Analgesia was required for an average of 10.5 days in group 1 and 2.4 days in group 2 (P < 0.001). The average time to return to work or to normal activity was 23.4 days in group 1 and 15.6 days in group 2 (P = 0.004). There was no significant difference between the two groups with respect to the patients' age, sex, or operating time.

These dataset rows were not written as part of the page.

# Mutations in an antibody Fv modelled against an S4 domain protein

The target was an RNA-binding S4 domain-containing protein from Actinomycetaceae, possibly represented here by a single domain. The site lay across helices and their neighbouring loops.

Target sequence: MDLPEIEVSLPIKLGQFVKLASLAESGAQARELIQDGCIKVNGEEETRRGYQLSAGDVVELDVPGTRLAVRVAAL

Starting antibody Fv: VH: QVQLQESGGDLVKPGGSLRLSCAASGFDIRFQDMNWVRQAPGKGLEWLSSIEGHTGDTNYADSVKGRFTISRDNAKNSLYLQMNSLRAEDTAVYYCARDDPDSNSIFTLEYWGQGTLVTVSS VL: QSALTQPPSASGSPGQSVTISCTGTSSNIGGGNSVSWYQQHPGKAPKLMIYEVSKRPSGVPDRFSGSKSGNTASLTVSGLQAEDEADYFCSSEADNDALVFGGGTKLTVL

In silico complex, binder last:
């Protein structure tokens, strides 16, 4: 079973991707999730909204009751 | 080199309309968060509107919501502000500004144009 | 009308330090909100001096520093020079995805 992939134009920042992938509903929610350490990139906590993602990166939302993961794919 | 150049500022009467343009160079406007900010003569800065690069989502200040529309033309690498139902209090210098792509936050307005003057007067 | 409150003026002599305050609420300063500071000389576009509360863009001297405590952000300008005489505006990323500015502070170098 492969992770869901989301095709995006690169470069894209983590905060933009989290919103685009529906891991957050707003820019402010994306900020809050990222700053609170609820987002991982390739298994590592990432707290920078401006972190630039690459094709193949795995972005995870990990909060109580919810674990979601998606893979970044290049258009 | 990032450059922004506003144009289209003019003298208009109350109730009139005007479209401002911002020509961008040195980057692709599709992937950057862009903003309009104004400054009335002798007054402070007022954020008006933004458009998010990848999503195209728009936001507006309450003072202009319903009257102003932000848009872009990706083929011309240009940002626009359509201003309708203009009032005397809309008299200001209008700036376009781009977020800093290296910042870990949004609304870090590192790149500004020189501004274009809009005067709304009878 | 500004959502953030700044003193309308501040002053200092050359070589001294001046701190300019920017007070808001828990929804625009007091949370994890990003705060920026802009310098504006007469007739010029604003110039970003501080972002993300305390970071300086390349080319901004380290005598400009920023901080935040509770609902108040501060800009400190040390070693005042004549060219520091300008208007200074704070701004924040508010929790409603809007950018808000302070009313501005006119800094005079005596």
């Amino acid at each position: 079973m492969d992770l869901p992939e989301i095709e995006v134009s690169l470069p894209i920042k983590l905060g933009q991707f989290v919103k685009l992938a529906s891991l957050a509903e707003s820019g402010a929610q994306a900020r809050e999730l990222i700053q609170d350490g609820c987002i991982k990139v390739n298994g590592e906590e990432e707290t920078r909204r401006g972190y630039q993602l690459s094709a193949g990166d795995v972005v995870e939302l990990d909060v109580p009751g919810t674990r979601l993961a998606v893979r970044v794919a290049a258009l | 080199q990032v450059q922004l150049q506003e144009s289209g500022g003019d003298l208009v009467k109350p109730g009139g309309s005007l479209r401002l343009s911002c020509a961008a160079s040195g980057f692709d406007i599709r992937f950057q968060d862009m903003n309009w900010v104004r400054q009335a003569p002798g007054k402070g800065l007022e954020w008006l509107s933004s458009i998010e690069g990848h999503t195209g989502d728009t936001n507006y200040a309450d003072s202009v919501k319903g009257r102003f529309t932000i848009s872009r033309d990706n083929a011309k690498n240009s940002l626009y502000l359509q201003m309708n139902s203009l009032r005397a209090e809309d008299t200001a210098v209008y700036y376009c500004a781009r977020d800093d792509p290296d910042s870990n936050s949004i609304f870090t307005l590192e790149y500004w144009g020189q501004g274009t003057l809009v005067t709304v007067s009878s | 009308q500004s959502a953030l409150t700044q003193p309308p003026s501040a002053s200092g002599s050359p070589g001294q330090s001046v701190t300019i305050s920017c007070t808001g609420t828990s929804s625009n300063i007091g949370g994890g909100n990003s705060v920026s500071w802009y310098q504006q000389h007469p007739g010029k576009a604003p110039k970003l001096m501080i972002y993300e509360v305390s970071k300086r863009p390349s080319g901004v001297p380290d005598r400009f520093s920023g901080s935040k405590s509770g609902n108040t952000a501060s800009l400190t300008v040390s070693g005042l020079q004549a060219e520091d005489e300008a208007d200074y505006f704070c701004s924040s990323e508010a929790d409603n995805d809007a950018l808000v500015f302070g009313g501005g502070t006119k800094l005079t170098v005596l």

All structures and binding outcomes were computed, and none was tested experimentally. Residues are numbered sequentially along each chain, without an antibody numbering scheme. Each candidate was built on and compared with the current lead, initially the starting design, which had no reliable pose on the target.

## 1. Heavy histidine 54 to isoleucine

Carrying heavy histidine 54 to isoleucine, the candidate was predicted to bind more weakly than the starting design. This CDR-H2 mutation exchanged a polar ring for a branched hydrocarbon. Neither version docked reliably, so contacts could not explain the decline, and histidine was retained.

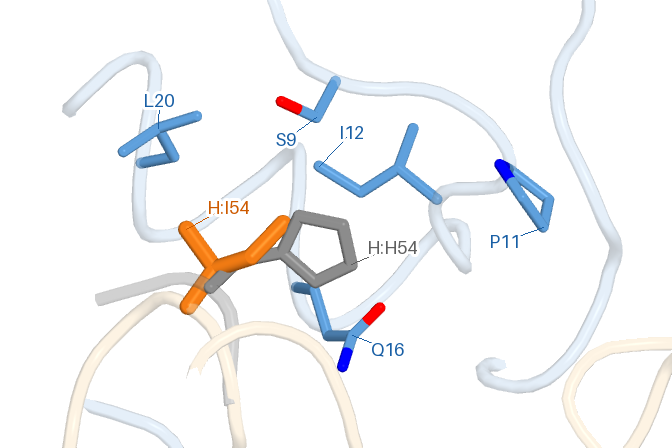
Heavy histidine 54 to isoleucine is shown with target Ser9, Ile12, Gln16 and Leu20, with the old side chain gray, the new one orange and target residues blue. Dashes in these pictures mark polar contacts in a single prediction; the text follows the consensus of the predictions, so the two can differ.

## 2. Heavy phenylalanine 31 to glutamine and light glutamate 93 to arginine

Using the laparoscopic TAPP hernia repair as a standardised operation, changing from 12-mm fascial port closure to a technique that uses port dilation (not requiring a potentially "tight" deeper fascial closure) in a similar group of patients shows that there is a significant reduction in postoperative analgesic requirement and an earlier return to productive work or normal lifestyle. Perhaps dilating ports should replace those larger 10-, 12-, and 15-mm ports that require deeper sutures in all laparoscopic surgical operations.
经腹腔镜手术后,套管入口点已被确定为疼痛的一个重要来源。对于需要深层筋膜闭合以避免端口部位疝的较大的 12mm 端口尤其如此。我们研究了与传统切割套管相比,在经腹腹膜前(TAPP)疝修补术中使用不需要筋膜闭合的径向扩张套管是否会影响术后镇痛需求以及恢复工作或正常活动的时间。
对 143 例连续接受同一位经验丰富的腹腔镜外科医生行 TAPP 疝修补术的患者,记录术后需要镇痛的天数和恢复正常活动的天数。这些患者采用完全相同的手术技术,只是 12mm 端口部位的进入方式不同。在第 1 组(104 例患者)中,使用传统的切割套管,需要深部筋膜闭合。在第 2 组(39 例患者)中,使用径向扩张套管,筋膜缺损未闭合。
第 1 组平均需要镇痛 10.5 天,第 2 组平均需要镇痛 2.4 天(P<0.001)。第 1 组恢复工作或正常活动的平均时间为 23.4 天,第 2 组为 15.6 天(P=0.004)。两组患者的年龄、性别或手术时间无显著差异。
将腹腔镜 TAPP 疝修补术作为标准操作,将 12mm 筋膜端口闭合术改为使用端口扩张术(不需要潜在的“紧密”深层筋膜闭合)的技术,在类似的患者群体中,术后镇痛需求显著减少,且更早恢复生产性工作或正常生活方式。也许在所有腹腔镜手术中,扩张端口应该替代那些较大的 10mm、12mm 和 15mm 端口,这些端口需要更深处的缝合。